Public Consumption

Earlier today I headed to the airport to catch a flight.  While navigating the Southeast Expressway to reach Boston’s Logan International Airport, I narrowly averted a car accident when the car traveling in the high-speed lane came within millimeters of my car.  The young female driver barely glimpsed my way—she was much too engaged on her cell phone to notice me.

After circling the Terminal B and Central Parking car lots, I finally found a place to park—a bit further from my terminal than anticipated.  As I waited for the shuttle bus to transport me from the parking lot to the terminal, I overheard  the phone conversation of the business traveler standing next to me; he was reviewing his schedule with someone at his office-and griping about the tough client negation ahead of him – my, what a busy day!

By the time I reached the Delta counter to Check-in, I was running a bit behind schedule.  I did my best to be patient as the couple ahead of me spoke with the attendant behind the counter; I suspect they could have moved a bit quicker had the woman not been talking on her cell phone as the attendant asked her some critical questions regarding their itinerary—the gentleman with the woman did not seem to know the travel details—the woman was slow to give requested details.  She was, after all, on the phone.

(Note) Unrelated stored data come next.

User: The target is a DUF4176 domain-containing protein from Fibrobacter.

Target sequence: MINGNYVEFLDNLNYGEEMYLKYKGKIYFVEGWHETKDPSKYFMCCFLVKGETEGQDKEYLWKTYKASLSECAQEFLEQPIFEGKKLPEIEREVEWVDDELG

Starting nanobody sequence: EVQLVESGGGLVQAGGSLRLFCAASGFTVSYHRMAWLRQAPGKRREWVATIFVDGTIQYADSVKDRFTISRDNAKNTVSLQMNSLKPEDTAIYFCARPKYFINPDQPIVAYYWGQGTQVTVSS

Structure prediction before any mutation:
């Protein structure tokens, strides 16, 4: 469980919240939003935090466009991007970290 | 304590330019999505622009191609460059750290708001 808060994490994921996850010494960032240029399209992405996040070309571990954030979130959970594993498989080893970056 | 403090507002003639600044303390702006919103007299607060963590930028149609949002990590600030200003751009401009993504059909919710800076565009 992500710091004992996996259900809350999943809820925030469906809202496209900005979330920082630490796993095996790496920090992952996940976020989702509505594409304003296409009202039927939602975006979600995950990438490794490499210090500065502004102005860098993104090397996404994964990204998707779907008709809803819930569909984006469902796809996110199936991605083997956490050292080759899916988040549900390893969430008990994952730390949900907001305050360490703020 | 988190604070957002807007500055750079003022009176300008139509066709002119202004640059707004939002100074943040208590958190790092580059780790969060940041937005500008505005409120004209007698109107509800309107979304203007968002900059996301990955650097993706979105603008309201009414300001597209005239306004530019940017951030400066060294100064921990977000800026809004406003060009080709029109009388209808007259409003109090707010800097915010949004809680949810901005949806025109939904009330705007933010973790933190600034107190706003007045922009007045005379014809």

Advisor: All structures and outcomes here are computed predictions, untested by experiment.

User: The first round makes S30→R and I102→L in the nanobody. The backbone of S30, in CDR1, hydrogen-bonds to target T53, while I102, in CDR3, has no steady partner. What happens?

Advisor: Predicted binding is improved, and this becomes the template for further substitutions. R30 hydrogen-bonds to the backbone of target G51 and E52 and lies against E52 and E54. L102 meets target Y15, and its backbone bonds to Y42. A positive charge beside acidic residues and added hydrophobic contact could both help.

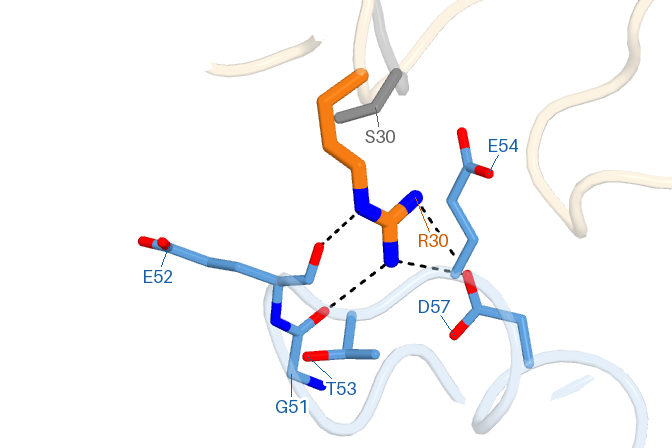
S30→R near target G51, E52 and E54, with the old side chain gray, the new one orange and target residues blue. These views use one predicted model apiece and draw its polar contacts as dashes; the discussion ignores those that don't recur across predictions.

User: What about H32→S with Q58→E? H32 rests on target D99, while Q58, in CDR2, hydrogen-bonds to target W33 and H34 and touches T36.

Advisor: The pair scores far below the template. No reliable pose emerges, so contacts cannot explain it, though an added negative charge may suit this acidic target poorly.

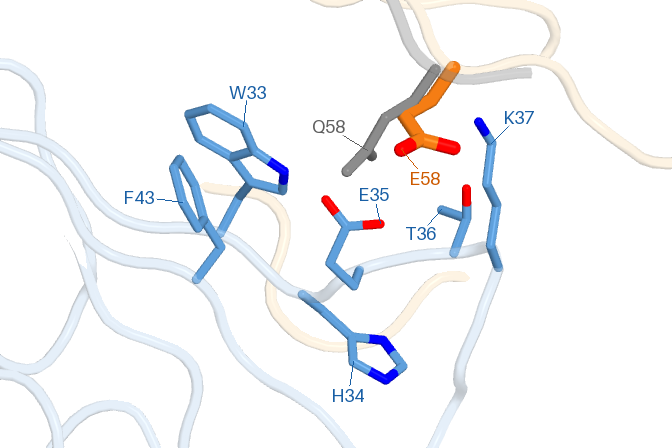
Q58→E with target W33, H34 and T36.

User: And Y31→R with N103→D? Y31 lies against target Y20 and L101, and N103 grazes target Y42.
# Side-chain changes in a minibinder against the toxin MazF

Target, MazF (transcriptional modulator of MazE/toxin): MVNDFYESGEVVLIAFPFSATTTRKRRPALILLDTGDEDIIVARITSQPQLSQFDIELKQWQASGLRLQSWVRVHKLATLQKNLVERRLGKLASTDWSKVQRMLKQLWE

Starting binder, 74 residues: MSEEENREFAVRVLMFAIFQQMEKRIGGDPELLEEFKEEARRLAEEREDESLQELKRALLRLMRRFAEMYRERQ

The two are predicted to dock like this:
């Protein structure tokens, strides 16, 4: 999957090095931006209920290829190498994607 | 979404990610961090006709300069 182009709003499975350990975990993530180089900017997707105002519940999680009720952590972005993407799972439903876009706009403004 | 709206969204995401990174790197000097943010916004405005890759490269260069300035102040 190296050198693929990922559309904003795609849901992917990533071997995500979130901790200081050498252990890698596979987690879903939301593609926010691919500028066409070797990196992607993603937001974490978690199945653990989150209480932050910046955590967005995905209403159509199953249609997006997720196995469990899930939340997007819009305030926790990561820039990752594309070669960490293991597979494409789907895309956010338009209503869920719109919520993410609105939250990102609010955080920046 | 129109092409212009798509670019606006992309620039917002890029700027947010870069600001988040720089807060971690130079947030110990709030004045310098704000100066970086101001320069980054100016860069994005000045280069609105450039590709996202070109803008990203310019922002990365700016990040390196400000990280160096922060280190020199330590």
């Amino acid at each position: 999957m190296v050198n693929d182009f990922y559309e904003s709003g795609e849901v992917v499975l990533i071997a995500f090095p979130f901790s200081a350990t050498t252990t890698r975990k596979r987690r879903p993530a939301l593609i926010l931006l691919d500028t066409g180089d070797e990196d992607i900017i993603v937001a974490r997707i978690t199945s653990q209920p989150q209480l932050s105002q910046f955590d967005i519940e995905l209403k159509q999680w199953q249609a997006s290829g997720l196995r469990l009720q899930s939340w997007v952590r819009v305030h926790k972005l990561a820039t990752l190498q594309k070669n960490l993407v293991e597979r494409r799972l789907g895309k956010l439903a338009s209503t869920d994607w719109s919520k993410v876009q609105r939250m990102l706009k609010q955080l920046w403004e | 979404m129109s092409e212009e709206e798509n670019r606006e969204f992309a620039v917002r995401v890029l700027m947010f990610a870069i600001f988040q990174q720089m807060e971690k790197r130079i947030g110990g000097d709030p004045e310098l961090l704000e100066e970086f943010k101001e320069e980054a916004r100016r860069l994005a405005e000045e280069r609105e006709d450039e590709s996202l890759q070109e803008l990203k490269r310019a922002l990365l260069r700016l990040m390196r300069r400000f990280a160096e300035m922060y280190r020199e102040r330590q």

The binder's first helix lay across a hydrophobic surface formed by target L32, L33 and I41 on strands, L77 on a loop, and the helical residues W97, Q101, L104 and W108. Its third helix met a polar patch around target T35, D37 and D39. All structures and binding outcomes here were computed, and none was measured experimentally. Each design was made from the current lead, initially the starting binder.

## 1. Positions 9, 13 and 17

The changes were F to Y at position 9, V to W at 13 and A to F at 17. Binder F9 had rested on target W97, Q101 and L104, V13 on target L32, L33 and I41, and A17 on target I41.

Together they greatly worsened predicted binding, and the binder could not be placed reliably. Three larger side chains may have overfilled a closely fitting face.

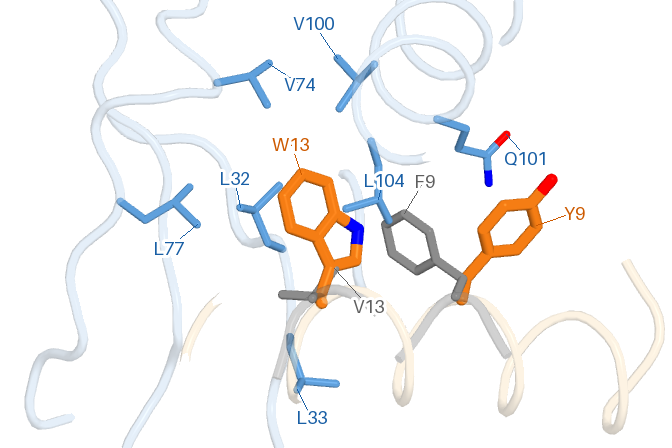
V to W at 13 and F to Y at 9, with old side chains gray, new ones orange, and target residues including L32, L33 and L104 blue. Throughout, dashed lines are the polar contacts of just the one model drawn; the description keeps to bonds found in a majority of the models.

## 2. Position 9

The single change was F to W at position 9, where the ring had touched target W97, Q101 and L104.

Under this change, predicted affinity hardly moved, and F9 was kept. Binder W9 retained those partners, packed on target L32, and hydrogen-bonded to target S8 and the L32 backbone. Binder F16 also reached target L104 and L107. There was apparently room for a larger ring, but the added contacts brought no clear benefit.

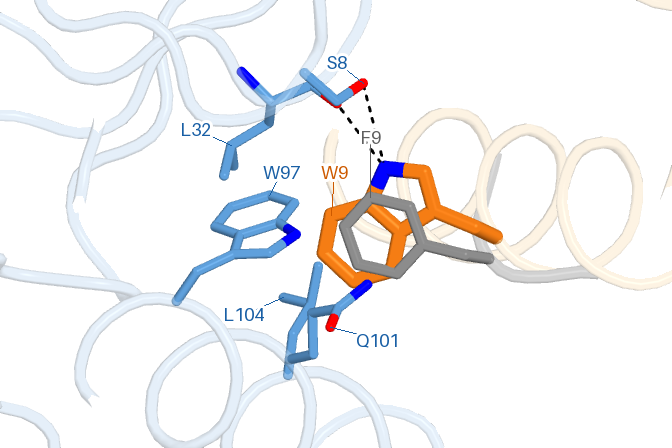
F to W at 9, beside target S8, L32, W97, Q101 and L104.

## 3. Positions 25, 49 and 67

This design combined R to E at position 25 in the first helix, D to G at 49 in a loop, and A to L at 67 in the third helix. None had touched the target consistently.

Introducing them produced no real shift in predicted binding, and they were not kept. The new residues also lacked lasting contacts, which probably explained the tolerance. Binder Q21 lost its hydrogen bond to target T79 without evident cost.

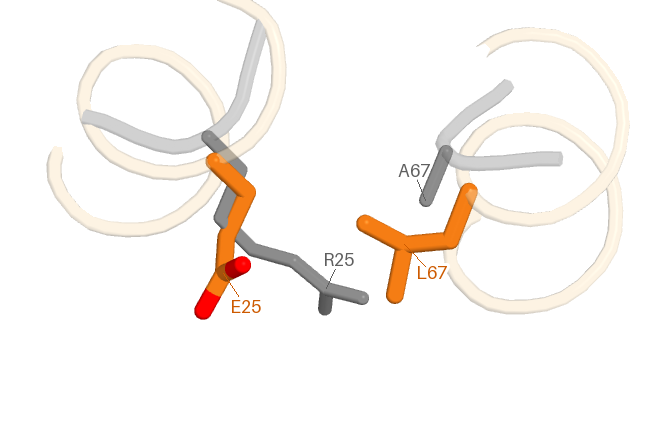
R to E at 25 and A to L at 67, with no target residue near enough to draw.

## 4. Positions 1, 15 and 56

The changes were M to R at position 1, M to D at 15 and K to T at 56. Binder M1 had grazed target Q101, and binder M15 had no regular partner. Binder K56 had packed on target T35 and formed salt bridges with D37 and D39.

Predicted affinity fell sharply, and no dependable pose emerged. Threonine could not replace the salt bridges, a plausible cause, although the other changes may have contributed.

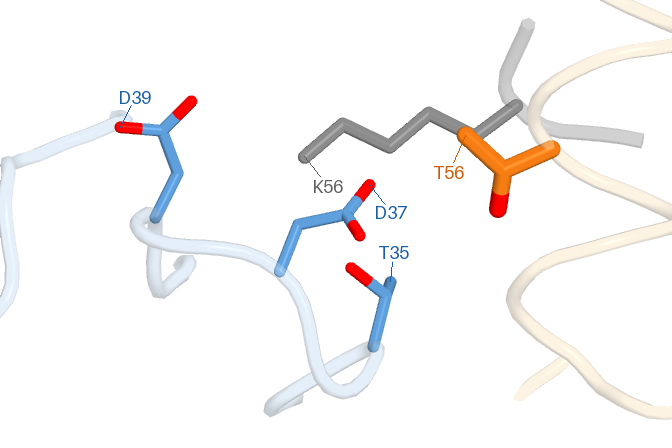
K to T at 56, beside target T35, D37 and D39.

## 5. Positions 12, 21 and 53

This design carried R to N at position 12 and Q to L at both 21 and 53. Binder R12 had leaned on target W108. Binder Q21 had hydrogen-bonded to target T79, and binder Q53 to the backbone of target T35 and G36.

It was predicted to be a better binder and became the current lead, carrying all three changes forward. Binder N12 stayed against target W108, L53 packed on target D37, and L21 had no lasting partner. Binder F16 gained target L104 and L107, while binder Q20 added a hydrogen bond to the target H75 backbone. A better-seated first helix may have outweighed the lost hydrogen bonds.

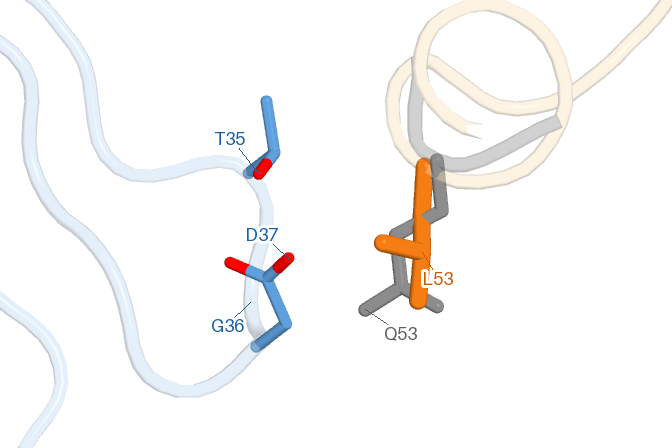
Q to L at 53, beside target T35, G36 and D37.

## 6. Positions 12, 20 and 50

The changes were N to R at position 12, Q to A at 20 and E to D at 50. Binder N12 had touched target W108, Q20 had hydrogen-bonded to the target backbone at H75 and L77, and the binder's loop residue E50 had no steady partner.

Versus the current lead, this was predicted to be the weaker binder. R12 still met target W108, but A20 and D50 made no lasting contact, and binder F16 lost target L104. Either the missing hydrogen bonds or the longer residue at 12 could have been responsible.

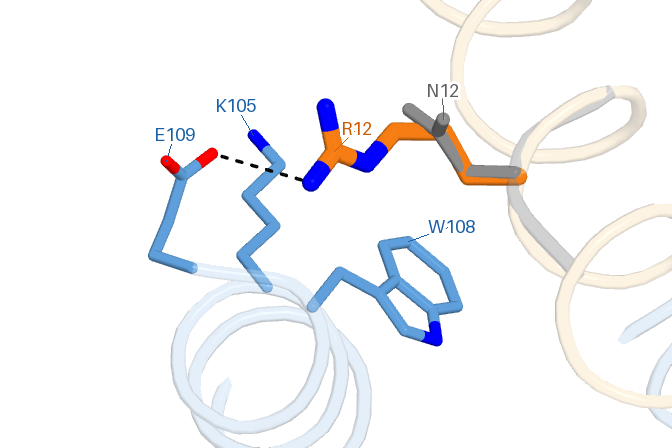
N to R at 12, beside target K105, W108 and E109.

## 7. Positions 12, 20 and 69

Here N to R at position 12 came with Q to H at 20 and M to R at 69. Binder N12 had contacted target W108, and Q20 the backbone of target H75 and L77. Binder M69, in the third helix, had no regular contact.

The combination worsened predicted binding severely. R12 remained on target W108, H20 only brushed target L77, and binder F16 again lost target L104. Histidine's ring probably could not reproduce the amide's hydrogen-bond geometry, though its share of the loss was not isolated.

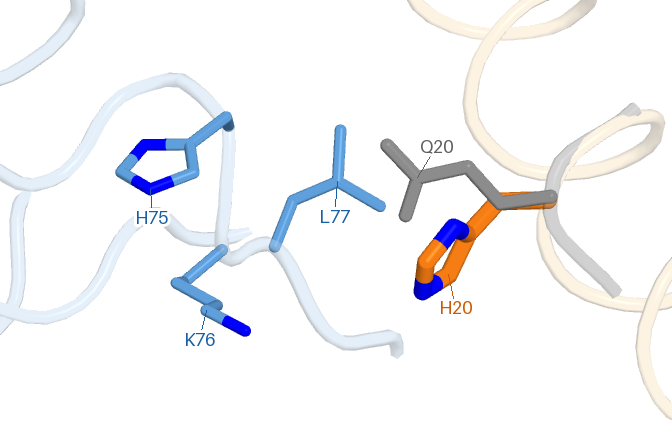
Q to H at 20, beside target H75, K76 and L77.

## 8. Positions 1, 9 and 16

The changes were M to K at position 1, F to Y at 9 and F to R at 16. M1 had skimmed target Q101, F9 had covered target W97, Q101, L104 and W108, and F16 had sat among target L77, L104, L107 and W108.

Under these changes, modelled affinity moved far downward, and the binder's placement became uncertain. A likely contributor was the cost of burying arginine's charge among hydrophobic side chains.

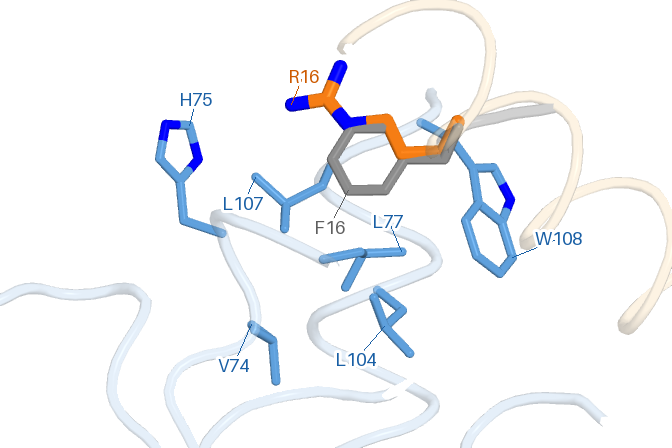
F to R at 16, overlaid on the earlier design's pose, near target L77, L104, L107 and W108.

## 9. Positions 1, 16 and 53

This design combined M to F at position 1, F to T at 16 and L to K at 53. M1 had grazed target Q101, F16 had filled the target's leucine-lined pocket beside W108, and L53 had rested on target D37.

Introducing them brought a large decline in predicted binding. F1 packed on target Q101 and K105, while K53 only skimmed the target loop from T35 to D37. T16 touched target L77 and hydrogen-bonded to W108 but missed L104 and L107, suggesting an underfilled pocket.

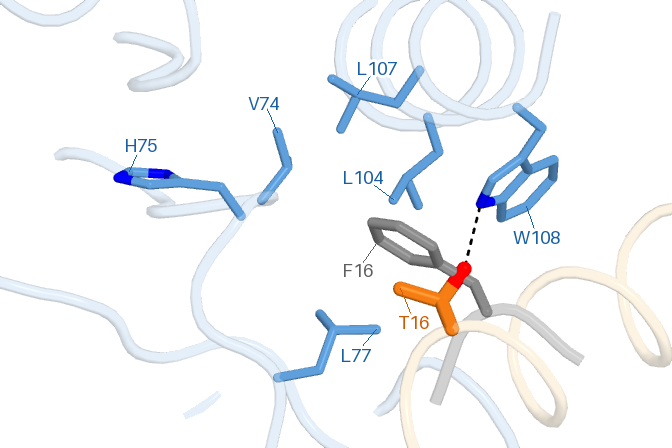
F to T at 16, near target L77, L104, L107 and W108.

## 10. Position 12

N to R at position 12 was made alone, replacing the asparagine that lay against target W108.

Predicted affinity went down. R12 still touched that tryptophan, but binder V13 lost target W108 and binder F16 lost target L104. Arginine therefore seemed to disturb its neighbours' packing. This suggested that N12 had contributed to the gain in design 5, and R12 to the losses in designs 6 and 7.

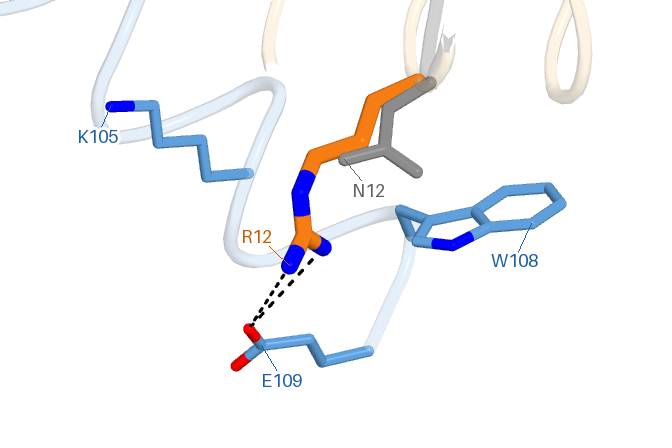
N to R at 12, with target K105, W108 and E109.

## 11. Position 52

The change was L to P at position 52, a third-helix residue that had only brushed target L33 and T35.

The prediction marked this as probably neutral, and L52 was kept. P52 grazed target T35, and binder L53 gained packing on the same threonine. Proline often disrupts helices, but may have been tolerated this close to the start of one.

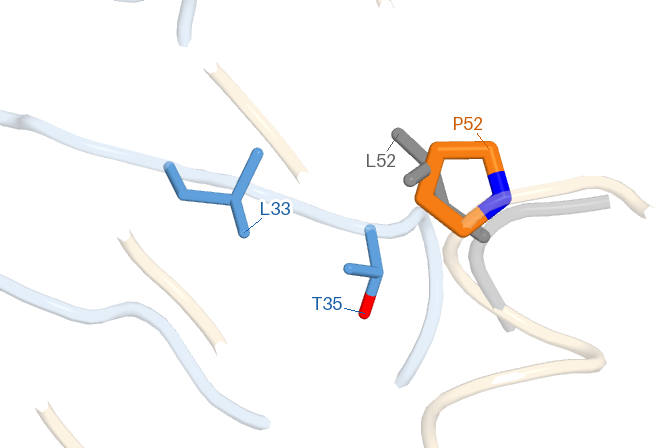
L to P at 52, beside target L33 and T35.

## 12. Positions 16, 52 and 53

Meandering through the security line is always a test of my patience; slowly progressing through the long, snaking line of travelers, I overheard a number of cell phone conversations.  I definitely heard more details than necessary and learned many personal facts about the strangers surrounding me.

My flight was delayed due to low hanging clouds in the Boston area.  Yup, you got it –cell phone conversations were a plenty as we lingered on the tarmac, prepared for take-off.  Since no one knew exactly what time we were going to leave, many callers around me were heard saying, “Hi, flight is delayed, will call you when I know more.”  Perfect, the chance to call again with another update.

When we arrived in Baltimore, I boarded the shuttle van to my hotel.  With only one seat left in the back, I sat next to a woman who spoke on her cell phone while reading her blackberry—very impressive!

In the hotel lobby, I waited behind a gentleman who stood at the Registration Desk, his cell phone clutched tightly against his ear.  In a courteous, yet assertive manner, the desk clerk suggested he come back when he was less busy—he quickly ended his call and completed his registration process.

As I settled into my room, I wondered – how many of us engage in a cell phone call at an inappropriate time?  In a public place?  During a business meeting?  Is the call important enough to risk alienating our neighbors, our teammates, or co-workers?

Let’s pull the plug, just for today.